I was driving home after a day of teaching when Grandma called me. The cancer slowly draining him of life for the past year had held him in bed that morning, and it seemed he would stay there for the rest of his life.
“Would you write your papaw’s obituary?” she asked, ever practical even amid the loss of the love of her life.
There was plenty to tell. He’d stolen a school bus as a teenager and backed it over a teacher’s car. He’d been shipped to Germany with the Army in 1950, where he flew up the ranks despite accidentally firing artillery through an empty house. He’d led the union at the textile mill where he worked most of his life. But he never talked much about any of that. What he set out to do was build a small life in Fruitland, North Carolina, to raise up his daughters and do the dishes and fix the broken garage door. He set out to live quietly — and then pass away just the same.

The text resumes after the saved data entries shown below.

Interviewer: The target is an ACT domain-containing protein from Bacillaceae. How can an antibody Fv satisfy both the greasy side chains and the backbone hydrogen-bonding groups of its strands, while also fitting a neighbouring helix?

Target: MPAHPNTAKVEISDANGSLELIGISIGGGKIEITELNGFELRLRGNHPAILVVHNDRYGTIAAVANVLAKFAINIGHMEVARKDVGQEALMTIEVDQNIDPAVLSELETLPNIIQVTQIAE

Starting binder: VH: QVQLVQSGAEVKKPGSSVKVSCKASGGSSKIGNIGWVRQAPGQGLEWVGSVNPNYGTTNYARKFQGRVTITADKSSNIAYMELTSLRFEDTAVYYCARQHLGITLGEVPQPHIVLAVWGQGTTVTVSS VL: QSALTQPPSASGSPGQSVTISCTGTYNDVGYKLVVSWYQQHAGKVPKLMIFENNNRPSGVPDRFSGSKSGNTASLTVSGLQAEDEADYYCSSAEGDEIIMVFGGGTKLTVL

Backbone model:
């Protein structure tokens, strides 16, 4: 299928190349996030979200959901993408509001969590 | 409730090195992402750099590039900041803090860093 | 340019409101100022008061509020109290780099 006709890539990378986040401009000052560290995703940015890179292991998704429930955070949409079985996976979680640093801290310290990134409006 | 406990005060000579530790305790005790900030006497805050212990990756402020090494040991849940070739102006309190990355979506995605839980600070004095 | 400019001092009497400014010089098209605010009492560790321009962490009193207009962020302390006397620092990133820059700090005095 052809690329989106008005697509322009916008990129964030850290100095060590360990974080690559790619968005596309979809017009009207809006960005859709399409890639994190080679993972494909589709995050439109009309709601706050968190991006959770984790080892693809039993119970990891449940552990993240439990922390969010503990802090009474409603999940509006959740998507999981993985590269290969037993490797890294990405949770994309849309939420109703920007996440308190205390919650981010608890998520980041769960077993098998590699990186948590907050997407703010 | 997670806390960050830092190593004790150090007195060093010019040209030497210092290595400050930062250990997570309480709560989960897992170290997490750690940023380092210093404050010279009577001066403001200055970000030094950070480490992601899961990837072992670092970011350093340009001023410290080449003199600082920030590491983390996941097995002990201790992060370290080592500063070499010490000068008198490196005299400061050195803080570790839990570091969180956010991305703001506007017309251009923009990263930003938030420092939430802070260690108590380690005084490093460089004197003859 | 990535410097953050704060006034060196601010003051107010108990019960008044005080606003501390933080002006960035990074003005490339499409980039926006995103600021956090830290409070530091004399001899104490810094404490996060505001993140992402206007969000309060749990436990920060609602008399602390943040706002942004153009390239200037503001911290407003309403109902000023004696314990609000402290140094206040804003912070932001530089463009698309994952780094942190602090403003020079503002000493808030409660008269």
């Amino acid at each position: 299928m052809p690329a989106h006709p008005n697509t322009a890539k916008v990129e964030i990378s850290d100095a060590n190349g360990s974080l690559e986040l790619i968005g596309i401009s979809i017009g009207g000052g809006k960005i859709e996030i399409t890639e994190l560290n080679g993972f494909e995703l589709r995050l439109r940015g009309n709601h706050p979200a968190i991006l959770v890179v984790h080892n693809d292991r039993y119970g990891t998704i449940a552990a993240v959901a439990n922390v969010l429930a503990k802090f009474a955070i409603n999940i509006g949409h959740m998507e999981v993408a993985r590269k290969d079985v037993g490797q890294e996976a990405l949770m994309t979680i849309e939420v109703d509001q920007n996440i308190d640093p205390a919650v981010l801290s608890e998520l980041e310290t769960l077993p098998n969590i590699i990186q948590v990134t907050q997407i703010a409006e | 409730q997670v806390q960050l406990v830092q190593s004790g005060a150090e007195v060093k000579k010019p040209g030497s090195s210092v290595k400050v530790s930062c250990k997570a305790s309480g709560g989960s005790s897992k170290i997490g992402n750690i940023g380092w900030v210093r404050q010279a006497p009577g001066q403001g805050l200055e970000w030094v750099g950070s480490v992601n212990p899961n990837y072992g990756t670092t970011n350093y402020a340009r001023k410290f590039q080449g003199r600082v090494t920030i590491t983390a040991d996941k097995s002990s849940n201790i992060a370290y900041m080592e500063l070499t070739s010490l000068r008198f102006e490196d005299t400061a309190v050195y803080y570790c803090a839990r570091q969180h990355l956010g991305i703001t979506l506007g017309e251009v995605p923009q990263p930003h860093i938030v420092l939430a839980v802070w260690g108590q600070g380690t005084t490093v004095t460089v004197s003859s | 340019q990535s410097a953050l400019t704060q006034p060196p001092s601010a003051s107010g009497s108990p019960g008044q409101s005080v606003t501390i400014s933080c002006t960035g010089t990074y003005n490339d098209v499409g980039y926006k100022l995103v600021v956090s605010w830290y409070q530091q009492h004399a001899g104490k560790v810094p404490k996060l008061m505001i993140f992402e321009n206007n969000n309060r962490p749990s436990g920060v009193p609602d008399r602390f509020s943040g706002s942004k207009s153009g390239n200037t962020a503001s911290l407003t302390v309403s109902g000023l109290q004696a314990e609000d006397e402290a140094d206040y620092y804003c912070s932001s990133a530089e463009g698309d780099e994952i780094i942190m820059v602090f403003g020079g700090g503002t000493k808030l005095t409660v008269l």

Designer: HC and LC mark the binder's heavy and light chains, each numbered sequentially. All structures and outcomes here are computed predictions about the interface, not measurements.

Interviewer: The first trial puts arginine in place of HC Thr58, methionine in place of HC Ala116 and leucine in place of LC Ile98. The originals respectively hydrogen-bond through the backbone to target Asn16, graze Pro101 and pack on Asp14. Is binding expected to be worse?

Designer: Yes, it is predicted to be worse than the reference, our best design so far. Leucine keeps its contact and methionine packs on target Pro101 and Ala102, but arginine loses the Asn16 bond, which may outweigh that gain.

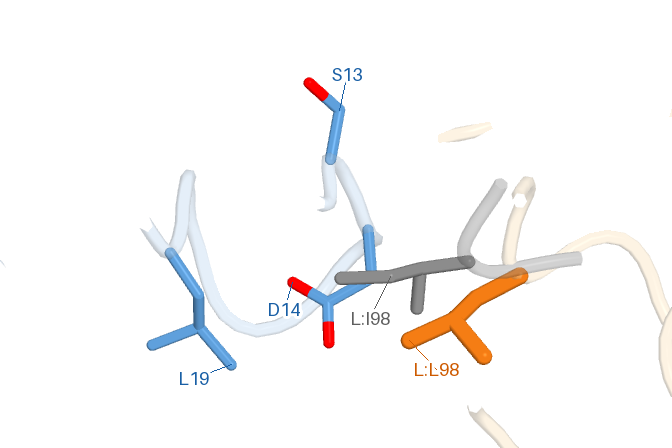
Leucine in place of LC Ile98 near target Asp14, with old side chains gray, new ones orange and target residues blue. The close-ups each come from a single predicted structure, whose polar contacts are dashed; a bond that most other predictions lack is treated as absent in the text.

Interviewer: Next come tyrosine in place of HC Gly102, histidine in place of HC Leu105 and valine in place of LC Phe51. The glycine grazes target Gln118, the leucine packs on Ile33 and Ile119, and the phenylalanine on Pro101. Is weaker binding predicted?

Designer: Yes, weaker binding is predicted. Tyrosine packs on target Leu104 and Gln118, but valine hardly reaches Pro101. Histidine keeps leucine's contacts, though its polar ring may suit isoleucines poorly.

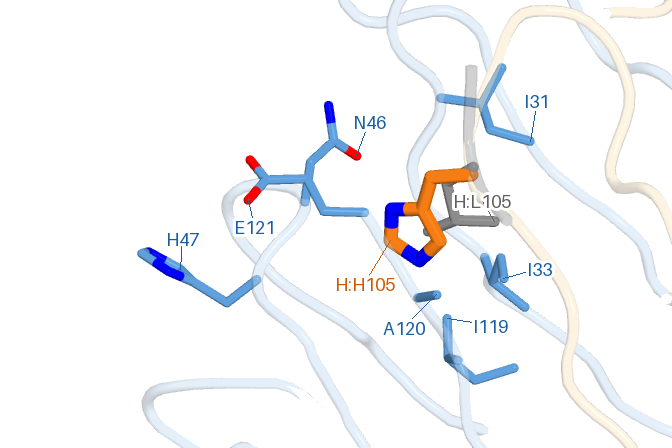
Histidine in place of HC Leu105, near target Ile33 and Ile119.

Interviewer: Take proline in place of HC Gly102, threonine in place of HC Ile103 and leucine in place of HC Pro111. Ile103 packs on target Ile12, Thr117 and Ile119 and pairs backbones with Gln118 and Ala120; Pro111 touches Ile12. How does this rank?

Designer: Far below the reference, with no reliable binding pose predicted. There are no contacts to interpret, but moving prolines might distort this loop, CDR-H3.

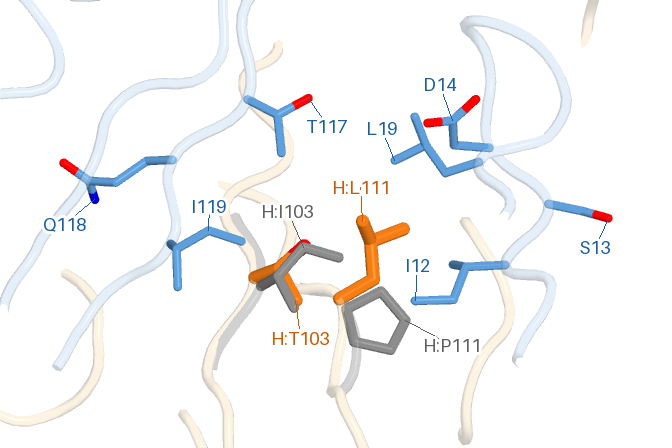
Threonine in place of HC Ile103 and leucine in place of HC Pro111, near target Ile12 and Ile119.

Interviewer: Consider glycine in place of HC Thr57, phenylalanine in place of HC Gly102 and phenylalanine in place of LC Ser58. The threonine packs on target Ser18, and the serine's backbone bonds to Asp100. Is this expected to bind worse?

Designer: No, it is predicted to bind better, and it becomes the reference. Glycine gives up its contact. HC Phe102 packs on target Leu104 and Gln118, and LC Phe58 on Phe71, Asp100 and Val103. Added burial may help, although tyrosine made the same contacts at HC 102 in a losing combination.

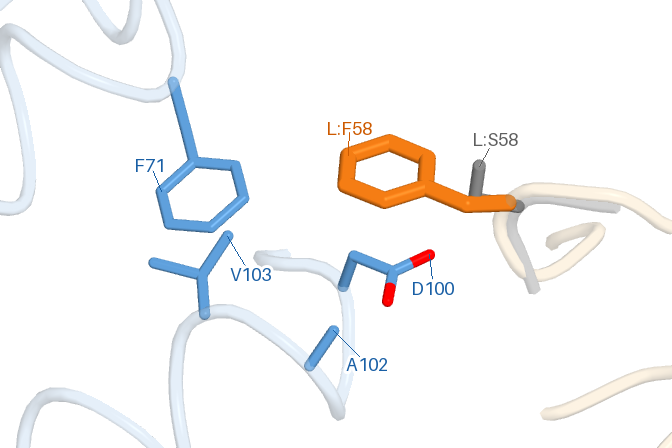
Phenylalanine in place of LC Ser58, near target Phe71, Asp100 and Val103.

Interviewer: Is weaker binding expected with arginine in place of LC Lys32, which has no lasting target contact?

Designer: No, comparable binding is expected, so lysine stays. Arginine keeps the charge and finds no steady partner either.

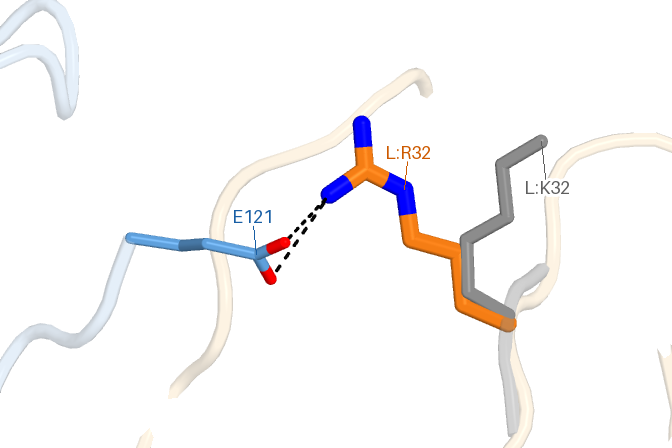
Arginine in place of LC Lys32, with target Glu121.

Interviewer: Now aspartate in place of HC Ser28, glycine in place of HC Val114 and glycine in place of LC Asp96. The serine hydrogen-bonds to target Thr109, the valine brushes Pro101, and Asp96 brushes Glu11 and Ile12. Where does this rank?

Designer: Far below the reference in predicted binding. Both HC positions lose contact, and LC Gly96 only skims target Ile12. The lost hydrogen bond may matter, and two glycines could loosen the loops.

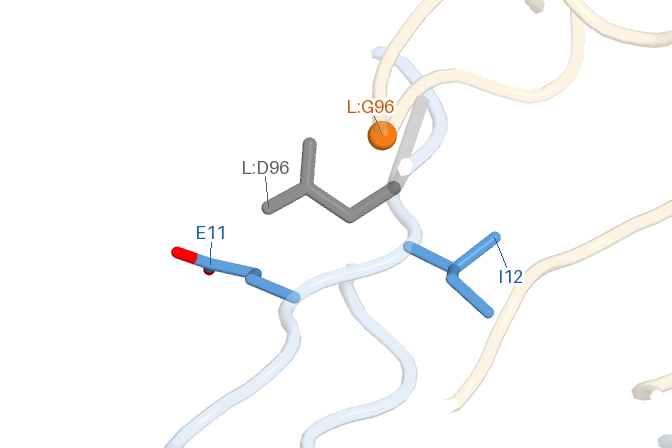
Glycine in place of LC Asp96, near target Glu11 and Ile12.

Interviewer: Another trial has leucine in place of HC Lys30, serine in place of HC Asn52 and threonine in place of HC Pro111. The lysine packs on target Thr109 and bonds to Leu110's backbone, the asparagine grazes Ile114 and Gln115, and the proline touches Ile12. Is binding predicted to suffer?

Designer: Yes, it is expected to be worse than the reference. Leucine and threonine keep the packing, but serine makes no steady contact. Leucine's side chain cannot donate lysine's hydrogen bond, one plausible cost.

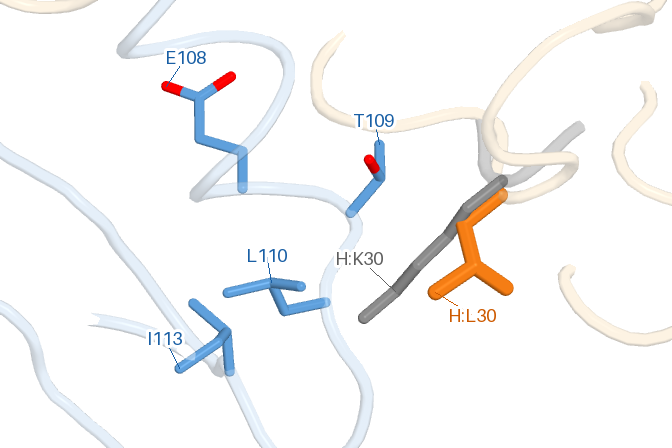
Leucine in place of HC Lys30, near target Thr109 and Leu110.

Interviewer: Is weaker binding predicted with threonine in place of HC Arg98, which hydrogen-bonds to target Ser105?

When I sat down to write, I found myself dropping details into a template — son of, survived by. The obituary form puts a particular pressure on what matters, on what should be remembered and praised, but what does one say about a life that aimed to carry on in the background, that had no interest in a name in newsprint or an award on the mantel? Ray Harrell, son of Jim and Cora, was content to sit still and watch the breeze scatter the leaves? Ray Harrell, sergeant first class, arranged the bills in his wallet in descending order? Ray Harrell, survived by Grace, whistled the same invented tune year after year while searching for the right nail in the shed? I filled in the expected details and sent the obituary to the newspaper, but I knew it wasn’t right. It captured nothing of the life he lived. What I returned to in the days after he passed, as the ladies from church covered the table in casseroles and Grandma slept in a bed alone for the first time since she was 19, was the sheer audacity of a quiet life.